**BRIEF:** Across the material below, how many lines contain the word "gives"? Give only the number.

**SUPPLIED INFORMATION:**
* * *

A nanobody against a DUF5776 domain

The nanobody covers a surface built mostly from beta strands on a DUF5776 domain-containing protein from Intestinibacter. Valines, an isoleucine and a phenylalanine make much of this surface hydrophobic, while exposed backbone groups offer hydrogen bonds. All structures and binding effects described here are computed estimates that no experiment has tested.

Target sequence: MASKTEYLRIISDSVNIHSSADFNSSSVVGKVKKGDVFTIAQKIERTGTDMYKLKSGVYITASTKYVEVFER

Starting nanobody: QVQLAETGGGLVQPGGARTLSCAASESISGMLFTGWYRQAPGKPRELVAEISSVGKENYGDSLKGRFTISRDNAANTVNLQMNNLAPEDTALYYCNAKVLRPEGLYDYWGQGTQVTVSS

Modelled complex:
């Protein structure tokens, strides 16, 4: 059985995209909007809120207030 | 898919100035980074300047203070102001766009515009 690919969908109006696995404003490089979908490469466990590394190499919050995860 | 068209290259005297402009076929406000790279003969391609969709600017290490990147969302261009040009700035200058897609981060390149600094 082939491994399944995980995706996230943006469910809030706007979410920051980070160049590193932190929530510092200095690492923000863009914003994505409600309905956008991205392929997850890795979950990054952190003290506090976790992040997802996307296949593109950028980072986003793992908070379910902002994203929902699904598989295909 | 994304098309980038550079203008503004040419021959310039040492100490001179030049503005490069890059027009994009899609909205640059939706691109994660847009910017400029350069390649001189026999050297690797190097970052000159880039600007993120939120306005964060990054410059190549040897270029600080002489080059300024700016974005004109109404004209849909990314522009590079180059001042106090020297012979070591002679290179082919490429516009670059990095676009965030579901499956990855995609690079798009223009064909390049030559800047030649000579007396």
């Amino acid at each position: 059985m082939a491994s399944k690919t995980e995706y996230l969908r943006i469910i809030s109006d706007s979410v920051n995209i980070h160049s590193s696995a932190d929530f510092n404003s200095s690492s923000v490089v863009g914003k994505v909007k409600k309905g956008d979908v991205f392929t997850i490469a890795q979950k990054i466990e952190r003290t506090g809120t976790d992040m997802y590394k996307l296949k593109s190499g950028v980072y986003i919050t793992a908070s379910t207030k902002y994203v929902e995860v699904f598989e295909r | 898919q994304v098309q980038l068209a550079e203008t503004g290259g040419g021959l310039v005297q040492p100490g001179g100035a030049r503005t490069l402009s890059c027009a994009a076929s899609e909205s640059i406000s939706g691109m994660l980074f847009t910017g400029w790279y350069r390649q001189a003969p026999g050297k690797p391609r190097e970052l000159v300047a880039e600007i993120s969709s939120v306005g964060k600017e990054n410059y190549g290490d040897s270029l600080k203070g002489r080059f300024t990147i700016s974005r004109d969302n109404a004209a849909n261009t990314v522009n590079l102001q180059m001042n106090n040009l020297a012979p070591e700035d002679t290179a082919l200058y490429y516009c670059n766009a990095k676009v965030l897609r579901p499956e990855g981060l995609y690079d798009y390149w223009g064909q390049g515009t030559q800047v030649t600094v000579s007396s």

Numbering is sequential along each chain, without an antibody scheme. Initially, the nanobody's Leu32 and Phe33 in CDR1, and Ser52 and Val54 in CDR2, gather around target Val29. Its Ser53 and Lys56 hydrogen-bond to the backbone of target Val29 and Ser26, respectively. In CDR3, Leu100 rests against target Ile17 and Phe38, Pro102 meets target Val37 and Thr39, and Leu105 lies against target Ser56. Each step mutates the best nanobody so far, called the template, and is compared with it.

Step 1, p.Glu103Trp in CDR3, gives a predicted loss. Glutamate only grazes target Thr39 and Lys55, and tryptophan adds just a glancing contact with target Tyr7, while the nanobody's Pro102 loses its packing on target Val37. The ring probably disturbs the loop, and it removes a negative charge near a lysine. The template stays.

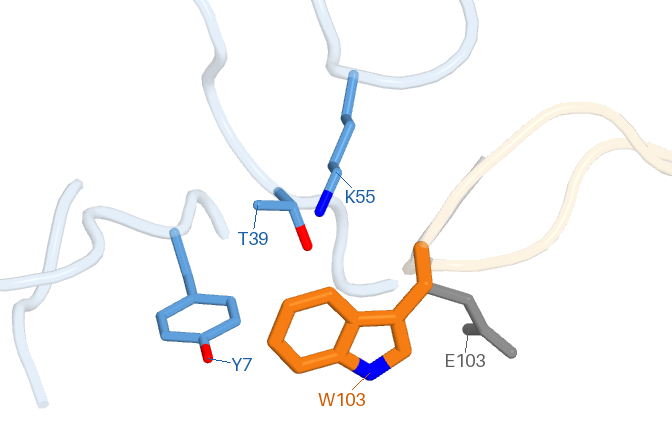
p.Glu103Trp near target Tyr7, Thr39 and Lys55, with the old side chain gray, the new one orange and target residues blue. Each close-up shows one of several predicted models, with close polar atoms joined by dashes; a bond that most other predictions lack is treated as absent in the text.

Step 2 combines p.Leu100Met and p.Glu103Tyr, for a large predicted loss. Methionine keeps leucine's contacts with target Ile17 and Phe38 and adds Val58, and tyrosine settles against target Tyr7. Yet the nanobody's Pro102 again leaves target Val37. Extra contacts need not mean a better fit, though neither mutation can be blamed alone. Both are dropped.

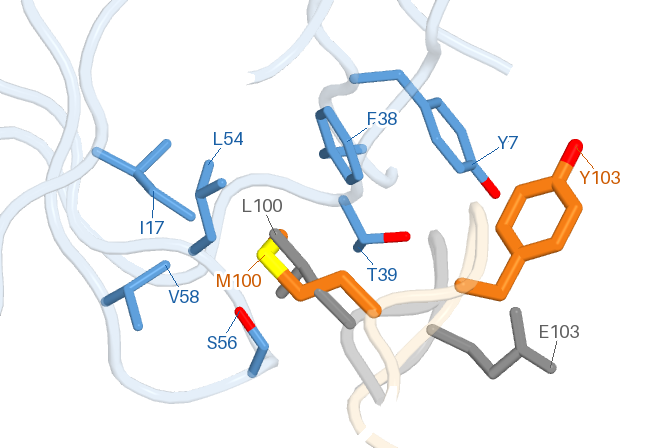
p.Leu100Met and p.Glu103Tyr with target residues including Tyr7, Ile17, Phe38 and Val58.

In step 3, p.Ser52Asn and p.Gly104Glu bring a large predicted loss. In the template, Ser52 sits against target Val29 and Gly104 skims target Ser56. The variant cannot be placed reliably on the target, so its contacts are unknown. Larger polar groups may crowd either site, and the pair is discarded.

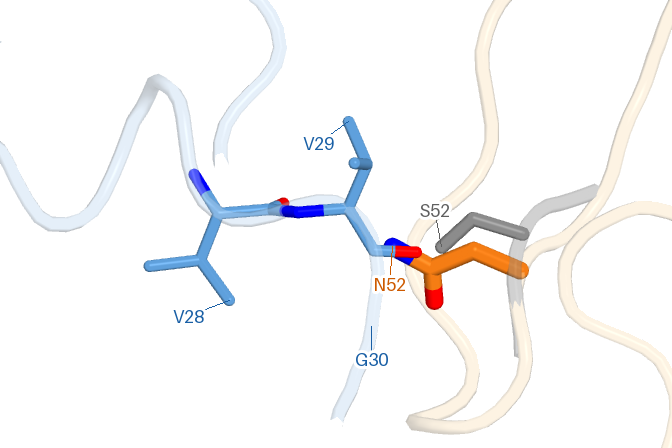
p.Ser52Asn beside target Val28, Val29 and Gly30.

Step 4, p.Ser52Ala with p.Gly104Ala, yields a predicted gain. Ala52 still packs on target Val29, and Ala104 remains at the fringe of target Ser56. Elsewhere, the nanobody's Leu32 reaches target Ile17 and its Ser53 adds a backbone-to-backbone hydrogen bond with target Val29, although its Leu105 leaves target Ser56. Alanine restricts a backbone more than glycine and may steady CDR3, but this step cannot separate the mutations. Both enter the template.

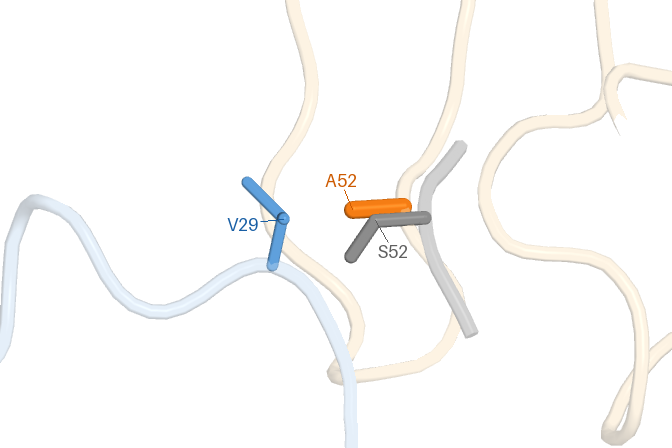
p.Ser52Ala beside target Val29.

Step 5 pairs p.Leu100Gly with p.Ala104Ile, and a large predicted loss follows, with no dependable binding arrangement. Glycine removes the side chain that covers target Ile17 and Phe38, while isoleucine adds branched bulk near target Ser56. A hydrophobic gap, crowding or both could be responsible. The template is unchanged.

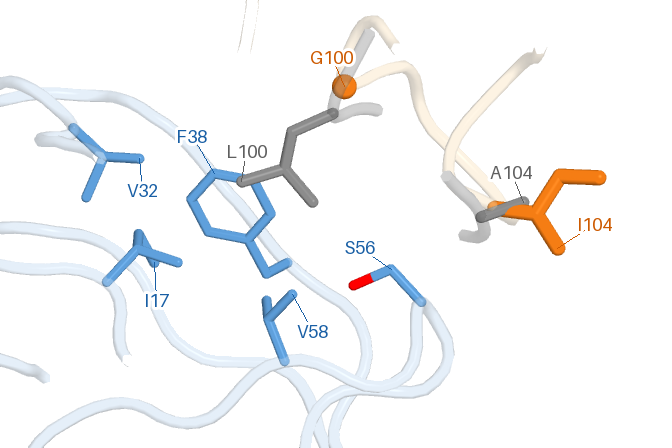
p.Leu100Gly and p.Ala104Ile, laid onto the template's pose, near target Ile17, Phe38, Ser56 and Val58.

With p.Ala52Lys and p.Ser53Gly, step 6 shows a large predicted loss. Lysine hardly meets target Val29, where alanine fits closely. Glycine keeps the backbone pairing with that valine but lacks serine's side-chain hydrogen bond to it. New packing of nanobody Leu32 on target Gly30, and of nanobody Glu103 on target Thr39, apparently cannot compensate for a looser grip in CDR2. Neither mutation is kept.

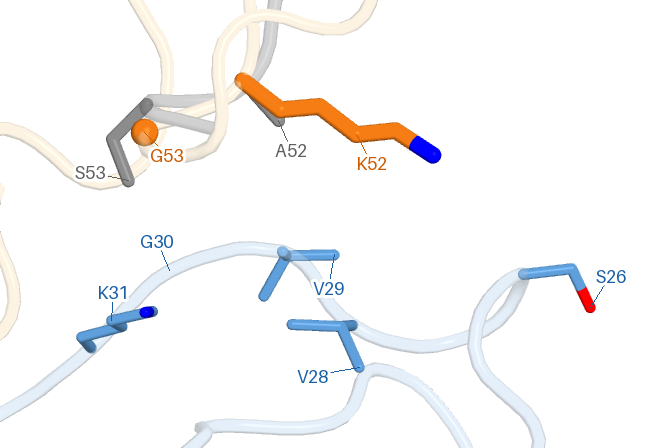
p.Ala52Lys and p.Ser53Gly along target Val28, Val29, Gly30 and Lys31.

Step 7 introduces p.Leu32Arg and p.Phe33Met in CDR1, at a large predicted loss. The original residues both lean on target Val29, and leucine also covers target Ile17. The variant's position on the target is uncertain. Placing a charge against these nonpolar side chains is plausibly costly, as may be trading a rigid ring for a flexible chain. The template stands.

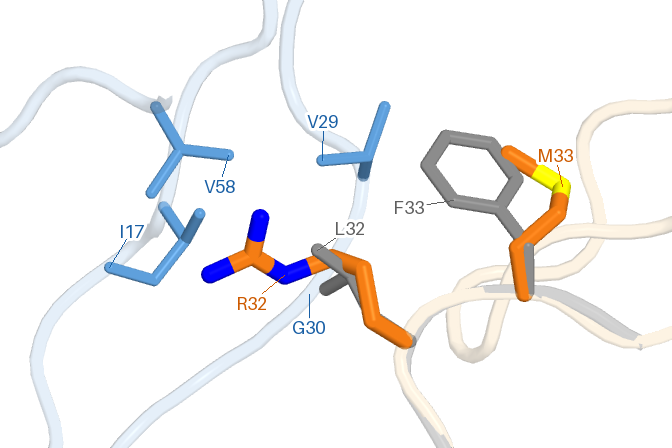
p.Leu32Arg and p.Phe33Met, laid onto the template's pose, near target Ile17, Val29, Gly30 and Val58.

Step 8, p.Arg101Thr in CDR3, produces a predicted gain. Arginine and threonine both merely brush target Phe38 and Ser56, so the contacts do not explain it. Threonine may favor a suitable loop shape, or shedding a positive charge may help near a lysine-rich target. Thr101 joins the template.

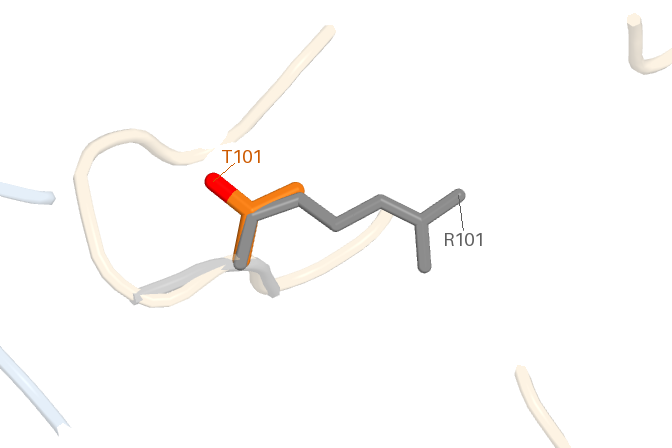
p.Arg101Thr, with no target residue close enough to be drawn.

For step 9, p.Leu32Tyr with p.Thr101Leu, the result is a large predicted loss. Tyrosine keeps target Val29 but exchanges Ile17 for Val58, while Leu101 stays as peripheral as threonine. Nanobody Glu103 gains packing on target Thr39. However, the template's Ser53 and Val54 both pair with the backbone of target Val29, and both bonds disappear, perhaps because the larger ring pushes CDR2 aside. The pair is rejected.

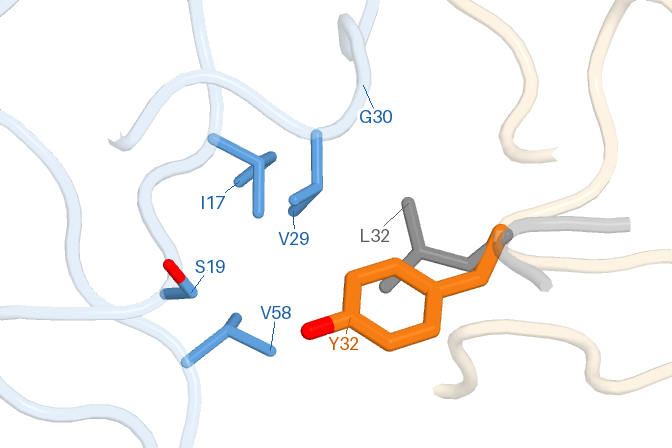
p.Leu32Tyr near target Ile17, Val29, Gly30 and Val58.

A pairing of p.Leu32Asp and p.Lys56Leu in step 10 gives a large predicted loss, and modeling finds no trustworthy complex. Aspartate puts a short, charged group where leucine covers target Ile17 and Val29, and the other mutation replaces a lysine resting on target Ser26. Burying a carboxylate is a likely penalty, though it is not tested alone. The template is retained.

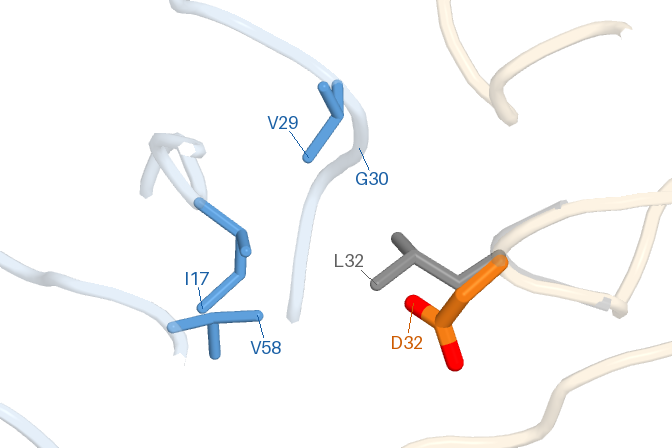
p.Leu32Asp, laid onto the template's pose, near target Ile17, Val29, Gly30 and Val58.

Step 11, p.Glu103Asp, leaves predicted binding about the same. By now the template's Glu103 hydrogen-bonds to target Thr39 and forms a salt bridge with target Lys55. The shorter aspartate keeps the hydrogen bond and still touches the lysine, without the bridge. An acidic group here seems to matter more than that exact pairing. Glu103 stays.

* * *

**ANSWER BOX:** 2